| PROBLEM STATEMENT |
Within the records below, how many lines hold the string "MKITFNQQFDSERMRQYINQDPSVLHCHHYATLYTKLALDMQELQAPRLLSESMEEAMYTVFKKYFVCDNISSLQDKIKVTEEIFRLTGLGLLEIRFNSERGSAVMKHSHLDEGWIKKWGHAKHPVNFTGQGYIAAAFAVISDEWIGSYEVKEIKSIVCGDSFSEFSVQKKDGRN"? State that number and nothing else.

━━━━━━━━━━

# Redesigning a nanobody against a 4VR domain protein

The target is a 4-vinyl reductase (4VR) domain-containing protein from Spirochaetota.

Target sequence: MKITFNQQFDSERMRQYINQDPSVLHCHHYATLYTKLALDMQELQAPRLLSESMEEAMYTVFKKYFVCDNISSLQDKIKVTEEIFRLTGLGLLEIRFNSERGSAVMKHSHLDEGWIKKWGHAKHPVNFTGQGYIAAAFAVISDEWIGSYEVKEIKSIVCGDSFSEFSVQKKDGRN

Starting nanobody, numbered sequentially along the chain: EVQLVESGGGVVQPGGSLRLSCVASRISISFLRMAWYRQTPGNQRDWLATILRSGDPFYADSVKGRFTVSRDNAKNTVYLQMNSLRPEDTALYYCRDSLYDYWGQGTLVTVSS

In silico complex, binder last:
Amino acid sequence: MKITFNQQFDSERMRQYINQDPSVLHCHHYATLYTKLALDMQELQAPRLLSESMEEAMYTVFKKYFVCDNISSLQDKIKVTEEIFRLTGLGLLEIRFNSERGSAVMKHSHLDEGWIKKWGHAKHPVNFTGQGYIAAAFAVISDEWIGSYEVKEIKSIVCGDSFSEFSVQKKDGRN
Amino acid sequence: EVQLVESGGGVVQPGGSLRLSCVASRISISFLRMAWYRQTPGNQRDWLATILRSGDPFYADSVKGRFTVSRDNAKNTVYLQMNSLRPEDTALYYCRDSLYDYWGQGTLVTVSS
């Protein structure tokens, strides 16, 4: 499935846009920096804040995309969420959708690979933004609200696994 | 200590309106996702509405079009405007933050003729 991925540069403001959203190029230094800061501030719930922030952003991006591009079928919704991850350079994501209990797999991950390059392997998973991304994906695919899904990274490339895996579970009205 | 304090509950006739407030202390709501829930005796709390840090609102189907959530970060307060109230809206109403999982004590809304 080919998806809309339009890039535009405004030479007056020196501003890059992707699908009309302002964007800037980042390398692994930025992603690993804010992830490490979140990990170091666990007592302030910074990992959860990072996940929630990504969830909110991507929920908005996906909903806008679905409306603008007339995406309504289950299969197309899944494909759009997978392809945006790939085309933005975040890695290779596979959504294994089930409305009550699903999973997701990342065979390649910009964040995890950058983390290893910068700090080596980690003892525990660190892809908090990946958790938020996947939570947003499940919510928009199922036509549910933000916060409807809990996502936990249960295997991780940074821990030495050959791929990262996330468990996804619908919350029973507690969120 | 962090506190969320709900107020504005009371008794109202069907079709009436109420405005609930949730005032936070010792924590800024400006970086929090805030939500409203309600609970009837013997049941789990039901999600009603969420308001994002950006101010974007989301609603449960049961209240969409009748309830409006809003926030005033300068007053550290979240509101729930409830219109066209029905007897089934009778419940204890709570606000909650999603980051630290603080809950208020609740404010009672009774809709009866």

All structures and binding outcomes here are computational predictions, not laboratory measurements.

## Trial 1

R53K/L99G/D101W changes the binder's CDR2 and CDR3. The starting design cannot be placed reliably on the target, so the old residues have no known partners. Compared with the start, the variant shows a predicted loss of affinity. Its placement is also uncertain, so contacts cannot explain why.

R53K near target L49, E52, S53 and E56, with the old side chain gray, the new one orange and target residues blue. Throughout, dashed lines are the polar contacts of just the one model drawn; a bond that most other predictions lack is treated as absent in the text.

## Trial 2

━━━━━━━━━━

| RESULT FOR THIS EXERCISE |
2